* **What is expected**
Please transcribe exactly the lines from the line holding "Predicted affinity held" through the end of the data below, and skip any pictures.

* **Record extracts**

--

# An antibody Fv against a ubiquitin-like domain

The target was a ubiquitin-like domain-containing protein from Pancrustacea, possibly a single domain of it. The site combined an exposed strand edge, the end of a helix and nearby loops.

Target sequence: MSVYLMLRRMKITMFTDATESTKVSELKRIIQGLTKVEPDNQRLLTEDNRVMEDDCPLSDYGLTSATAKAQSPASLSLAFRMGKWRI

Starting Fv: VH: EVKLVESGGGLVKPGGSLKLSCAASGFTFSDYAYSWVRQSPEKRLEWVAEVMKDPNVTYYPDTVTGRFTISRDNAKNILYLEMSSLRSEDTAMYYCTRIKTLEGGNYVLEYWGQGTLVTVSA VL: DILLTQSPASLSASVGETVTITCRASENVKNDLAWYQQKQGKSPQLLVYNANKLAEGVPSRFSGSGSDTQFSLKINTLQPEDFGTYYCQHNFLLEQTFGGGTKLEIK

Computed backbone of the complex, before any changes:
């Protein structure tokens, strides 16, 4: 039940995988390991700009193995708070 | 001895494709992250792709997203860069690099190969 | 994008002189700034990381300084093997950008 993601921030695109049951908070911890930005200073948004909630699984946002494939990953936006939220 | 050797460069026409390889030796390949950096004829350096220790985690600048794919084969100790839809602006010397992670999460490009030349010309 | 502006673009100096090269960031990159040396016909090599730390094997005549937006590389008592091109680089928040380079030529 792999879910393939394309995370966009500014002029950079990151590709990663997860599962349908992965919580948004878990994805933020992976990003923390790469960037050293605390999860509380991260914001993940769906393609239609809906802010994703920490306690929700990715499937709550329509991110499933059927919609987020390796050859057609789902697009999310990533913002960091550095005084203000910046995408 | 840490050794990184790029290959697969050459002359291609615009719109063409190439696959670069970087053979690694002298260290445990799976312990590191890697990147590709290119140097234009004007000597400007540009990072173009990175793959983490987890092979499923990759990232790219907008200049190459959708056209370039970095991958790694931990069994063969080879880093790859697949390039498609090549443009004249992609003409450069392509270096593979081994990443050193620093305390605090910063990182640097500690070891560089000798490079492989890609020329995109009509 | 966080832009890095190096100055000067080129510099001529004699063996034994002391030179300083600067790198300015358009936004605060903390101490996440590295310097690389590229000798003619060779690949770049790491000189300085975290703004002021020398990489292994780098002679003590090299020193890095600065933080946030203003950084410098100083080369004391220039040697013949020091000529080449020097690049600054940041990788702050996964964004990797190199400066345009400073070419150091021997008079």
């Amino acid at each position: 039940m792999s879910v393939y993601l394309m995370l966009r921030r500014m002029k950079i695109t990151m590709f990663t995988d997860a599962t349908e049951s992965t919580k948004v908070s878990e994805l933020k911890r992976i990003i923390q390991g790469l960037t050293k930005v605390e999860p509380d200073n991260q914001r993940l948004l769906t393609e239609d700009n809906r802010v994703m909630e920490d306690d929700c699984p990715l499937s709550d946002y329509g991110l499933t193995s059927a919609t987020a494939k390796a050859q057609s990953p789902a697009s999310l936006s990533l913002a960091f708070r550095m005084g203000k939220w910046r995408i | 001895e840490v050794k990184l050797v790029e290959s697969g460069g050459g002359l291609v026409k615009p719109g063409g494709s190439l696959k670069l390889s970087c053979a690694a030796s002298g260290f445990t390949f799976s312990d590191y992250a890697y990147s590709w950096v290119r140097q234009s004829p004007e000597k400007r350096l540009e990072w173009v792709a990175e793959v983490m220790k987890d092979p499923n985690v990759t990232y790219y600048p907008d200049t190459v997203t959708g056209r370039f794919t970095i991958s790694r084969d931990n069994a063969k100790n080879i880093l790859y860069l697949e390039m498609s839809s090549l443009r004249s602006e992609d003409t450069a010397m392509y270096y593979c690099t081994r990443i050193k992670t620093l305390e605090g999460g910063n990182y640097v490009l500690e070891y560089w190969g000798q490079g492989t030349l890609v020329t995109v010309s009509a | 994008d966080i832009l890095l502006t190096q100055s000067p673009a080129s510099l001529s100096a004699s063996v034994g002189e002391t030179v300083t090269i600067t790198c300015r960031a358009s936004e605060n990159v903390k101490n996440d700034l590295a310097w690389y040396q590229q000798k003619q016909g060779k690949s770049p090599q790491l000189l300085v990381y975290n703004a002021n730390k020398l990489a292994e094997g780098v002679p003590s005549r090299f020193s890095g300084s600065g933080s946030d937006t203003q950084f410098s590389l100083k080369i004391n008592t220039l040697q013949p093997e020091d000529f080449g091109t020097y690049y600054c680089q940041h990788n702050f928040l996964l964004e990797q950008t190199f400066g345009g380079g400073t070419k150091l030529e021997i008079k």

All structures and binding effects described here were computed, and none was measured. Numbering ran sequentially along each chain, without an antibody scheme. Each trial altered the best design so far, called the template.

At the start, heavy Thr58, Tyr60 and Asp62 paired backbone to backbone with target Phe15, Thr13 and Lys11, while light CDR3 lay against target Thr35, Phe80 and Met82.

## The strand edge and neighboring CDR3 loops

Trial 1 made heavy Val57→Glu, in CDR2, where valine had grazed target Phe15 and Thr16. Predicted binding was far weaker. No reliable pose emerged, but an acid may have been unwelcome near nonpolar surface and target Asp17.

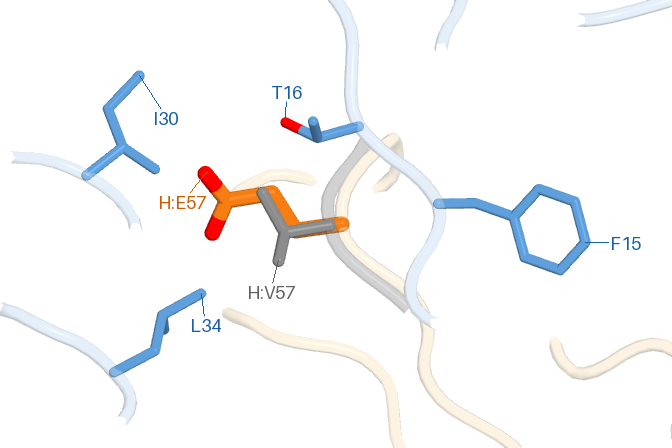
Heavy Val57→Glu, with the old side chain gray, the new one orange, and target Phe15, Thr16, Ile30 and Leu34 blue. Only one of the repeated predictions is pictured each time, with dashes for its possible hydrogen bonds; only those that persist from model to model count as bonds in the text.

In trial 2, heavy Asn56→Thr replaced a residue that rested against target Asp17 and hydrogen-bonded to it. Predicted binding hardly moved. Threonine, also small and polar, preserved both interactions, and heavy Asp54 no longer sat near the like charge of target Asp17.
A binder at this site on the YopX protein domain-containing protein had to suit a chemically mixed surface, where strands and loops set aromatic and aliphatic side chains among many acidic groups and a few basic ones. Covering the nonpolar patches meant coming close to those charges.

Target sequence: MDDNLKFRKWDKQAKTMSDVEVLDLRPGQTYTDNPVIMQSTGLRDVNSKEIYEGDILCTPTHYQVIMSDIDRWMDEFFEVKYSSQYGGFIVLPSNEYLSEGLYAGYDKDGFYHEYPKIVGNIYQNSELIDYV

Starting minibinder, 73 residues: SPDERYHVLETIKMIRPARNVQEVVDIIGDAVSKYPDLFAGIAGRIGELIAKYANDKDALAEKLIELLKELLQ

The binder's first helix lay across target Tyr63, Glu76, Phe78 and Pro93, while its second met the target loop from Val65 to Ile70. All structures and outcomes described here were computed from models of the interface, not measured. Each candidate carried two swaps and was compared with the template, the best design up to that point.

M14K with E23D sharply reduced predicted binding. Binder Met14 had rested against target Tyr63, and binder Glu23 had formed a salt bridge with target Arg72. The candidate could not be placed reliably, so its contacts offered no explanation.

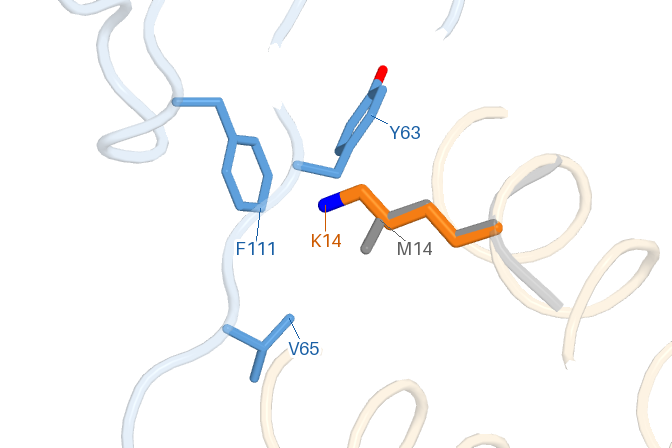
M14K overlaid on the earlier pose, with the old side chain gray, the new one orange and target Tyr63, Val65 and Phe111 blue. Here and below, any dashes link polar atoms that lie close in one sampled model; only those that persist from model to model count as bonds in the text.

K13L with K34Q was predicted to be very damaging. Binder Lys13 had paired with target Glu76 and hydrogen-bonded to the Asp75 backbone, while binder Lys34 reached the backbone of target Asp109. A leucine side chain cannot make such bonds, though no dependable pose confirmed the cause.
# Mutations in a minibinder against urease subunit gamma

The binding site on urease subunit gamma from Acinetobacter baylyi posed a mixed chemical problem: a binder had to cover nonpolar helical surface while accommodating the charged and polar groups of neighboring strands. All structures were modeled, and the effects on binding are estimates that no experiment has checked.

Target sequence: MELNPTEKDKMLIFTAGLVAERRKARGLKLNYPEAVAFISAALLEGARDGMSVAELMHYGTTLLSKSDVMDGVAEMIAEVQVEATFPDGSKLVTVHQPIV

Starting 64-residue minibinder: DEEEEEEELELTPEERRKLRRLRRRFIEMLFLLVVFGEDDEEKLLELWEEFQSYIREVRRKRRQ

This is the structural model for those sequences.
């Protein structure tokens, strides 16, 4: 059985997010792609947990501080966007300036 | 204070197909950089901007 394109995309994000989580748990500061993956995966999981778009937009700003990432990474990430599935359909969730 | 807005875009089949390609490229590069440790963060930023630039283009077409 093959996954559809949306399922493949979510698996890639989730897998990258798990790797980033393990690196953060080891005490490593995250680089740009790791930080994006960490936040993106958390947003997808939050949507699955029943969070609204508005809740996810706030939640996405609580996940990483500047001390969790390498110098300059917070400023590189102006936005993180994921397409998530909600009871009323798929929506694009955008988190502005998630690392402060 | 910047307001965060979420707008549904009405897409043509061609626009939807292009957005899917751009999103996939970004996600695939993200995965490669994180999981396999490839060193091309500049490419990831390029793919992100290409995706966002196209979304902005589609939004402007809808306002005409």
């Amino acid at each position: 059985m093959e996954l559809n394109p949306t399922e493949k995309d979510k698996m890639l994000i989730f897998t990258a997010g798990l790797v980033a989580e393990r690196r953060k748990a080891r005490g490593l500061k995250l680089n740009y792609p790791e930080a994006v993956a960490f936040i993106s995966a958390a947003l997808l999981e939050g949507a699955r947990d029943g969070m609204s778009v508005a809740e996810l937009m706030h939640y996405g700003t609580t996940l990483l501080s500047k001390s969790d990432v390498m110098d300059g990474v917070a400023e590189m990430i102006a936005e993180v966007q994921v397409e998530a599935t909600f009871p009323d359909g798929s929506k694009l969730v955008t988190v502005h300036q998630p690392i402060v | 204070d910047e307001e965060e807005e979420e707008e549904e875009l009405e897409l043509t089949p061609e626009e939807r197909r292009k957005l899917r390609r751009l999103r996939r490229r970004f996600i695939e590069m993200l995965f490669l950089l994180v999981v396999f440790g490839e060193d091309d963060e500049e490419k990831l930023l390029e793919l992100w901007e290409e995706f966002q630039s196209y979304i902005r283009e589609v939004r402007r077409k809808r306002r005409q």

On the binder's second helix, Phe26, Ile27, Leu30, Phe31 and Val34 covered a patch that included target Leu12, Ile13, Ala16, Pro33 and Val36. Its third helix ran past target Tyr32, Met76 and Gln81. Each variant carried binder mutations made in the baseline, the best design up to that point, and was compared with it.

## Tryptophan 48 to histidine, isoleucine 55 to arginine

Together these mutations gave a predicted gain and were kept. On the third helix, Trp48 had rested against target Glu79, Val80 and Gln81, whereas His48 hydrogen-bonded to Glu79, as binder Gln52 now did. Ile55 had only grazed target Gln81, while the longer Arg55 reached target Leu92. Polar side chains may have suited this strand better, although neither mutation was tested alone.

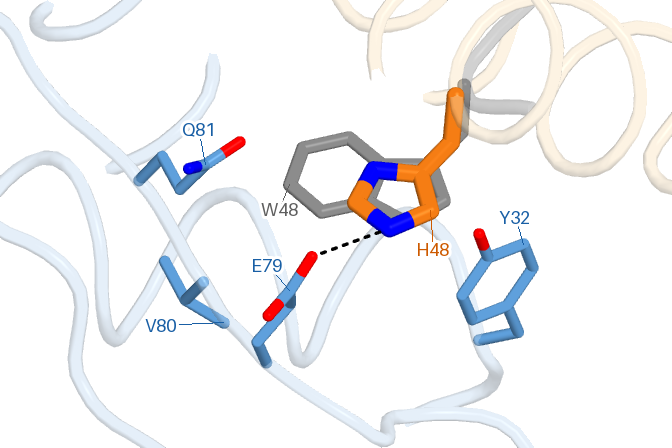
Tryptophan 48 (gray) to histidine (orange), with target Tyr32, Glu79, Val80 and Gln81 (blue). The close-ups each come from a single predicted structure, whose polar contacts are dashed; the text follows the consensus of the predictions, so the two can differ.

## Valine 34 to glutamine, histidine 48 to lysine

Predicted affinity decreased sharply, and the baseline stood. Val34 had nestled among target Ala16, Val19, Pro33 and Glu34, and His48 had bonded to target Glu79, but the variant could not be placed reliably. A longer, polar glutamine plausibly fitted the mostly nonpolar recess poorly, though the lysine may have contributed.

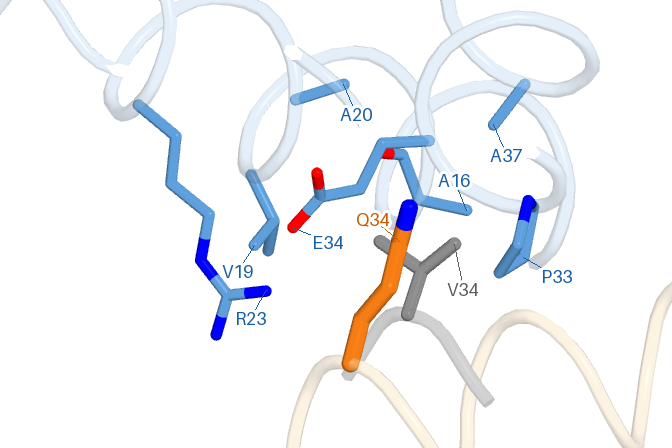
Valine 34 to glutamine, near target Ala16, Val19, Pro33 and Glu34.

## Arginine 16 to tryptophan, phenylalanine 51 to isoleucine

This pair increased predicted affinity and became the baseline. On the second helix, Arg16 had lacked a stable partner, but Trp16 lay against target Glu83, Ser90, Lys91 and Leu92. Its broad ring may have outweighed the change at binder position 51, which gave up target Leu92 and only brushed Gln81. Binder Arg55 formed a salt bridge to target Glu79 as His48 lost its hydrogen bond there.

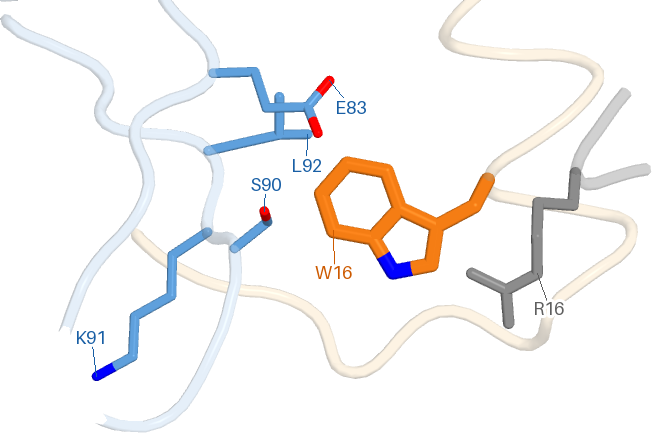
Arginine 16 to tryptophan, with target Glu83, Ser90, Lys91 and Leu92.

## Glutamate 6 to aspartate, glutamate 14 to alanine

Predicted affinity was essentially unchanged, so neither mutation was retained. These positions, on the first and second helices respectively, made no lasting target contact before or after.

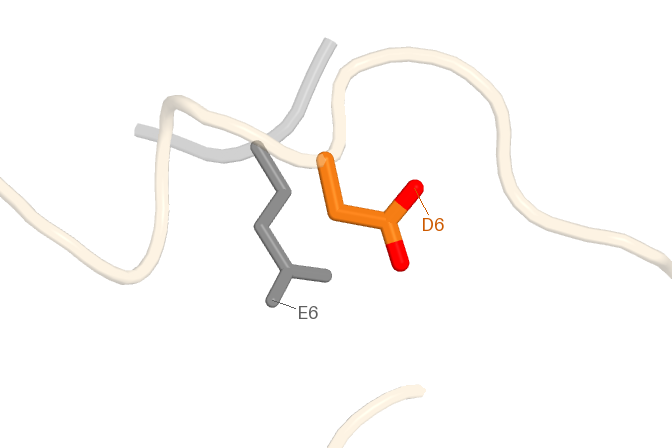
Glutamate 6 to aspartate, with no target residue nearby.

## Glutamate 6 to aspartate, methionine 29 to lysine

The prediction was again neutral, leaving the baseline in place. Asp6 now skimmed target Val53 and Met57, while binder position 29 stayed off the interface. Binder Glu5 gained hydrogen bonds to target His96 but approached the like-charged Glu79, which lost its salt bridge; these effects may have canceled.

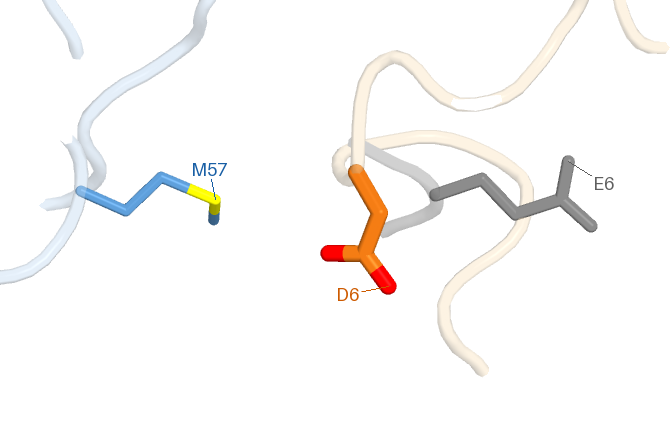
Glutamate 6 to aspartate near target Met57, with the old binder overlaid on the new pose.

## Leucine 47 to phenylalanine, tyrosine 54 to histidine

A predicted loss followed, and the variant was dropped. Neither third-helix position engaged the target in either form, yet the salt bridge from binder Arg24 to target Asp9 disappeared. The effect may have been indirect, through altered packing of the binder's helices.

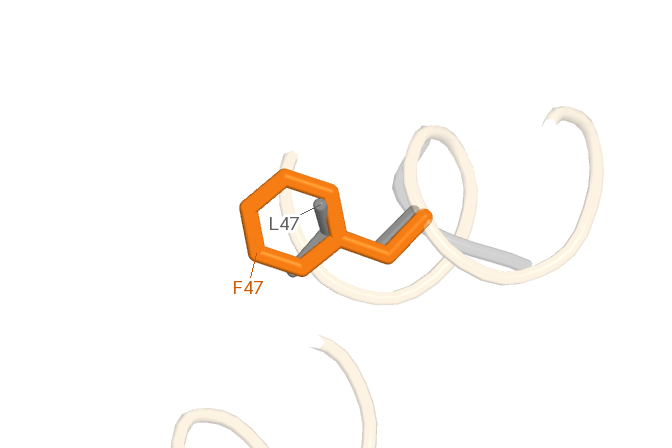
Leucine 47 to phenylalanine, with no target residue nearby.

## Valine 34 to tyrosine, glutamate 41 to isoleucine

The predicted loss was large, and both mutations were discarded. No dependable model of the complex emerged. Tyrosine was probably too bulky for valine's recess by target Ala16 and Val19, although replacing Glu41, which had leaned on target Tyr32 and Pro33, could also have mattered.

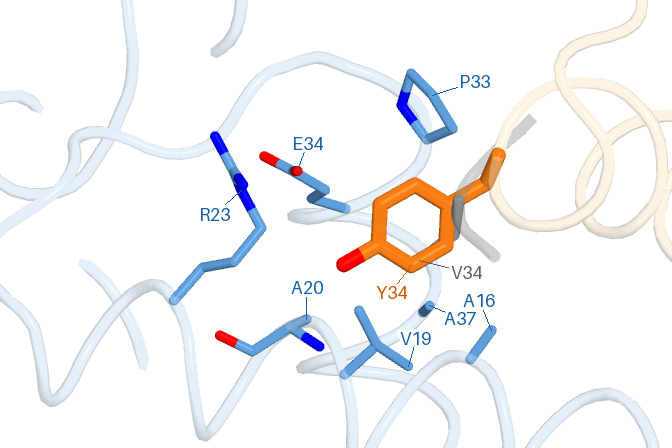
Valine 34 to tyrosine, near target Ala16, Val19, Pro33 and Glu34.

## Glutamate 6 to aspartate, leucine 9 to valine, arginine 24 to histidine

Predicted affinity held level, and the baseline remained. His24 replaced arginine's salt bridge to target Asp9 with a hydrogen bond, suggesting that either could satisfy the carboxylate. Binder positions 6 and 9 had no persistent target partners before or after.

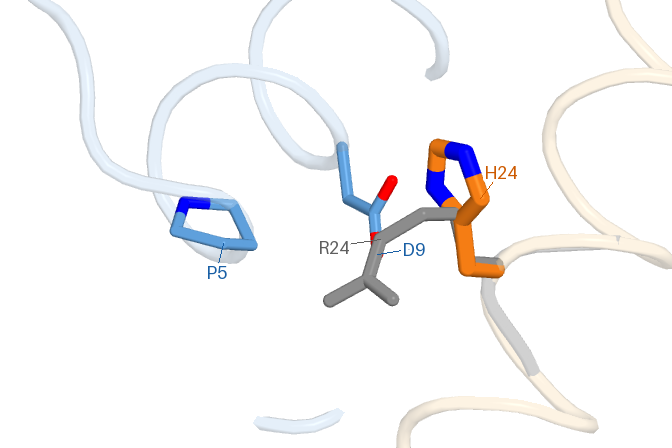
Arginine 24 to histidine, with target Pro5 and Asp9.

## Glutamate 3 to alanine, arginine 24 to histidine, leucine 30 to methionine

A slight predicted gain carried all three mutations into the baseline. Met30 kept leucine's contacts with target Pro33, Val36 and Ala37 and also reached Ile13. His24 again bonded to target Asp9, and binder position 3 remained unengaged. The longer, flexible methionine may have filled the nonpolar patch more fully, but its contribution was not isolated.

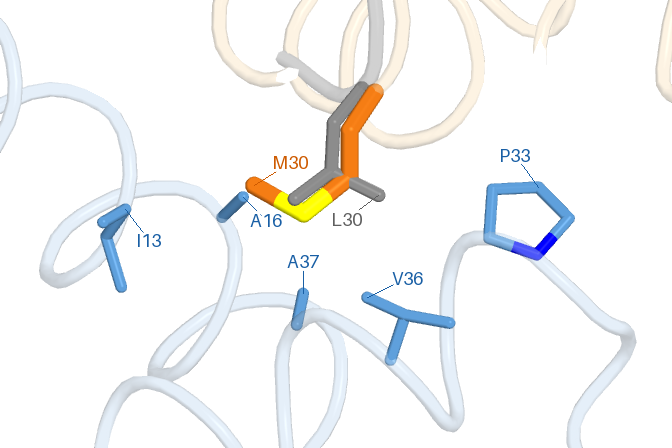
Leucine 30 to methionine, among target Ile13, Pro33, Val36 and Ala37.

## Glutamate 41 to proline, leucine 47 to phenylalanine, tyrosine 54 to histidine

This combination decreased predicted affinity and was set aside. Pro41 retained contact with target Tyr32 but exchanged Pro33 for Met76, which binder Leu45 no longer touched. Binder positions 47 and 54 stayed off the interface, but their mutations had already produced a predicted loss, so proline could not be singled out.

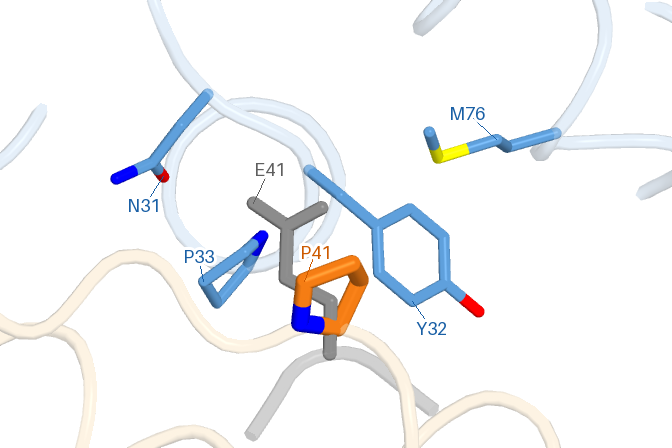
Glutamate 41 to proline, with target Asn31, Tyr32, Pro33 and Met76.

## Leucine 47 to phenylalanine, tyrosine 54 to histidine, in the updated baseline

--

* **Your response**
Predicted affinity held level, and the baseline remained. His24 replaced arginine's salt bridge to target Asp9 with a hydrogen bond, suggesting that either could satisfy the carboxylate. Binder positions 6 and 9 had no persistent target partners before or after.

Arginine 24 to histidine, with target Pro5 and Asp9.

## Glutamate 3 to alanine, arginine 24 to histidine, leucine 30 to methionine

A slight predicted gain carried all three mutations into the baseline. Met30 kept leucine's contacts with target Pro33, Val36 and Ala37 and also reached Ile13. His24 again bonded to target Asp9, and binder position 3 remained unengaged. The longer, flexible methionine may have filled the nonpolar patch more fully, but its contribution was not isolated.

Leucine 30 to methionine, among target Ile13, Pro33, Val36 and Ala37.

## Glutamate 41 to proline, leucine 47 to phenylalanine, tyrosine 54 to histidine

This combination decreased predicted affinity and was set aside. Pro41 retained contact with target Tyr32 but exchanged Pro33 for Met76, which binder Leu45 no longer touched. Binder positions 47 and 54 stayed off the interface, but their mutations had already produced a predicted loss, so proline could not be singled out.

Glutamate 41 to proline, with target Asn31, Tyr32, Pro33 and Met76.

## Leucine 47 to phenylalanine, tyrosine 54 to histidine, in the updated baseline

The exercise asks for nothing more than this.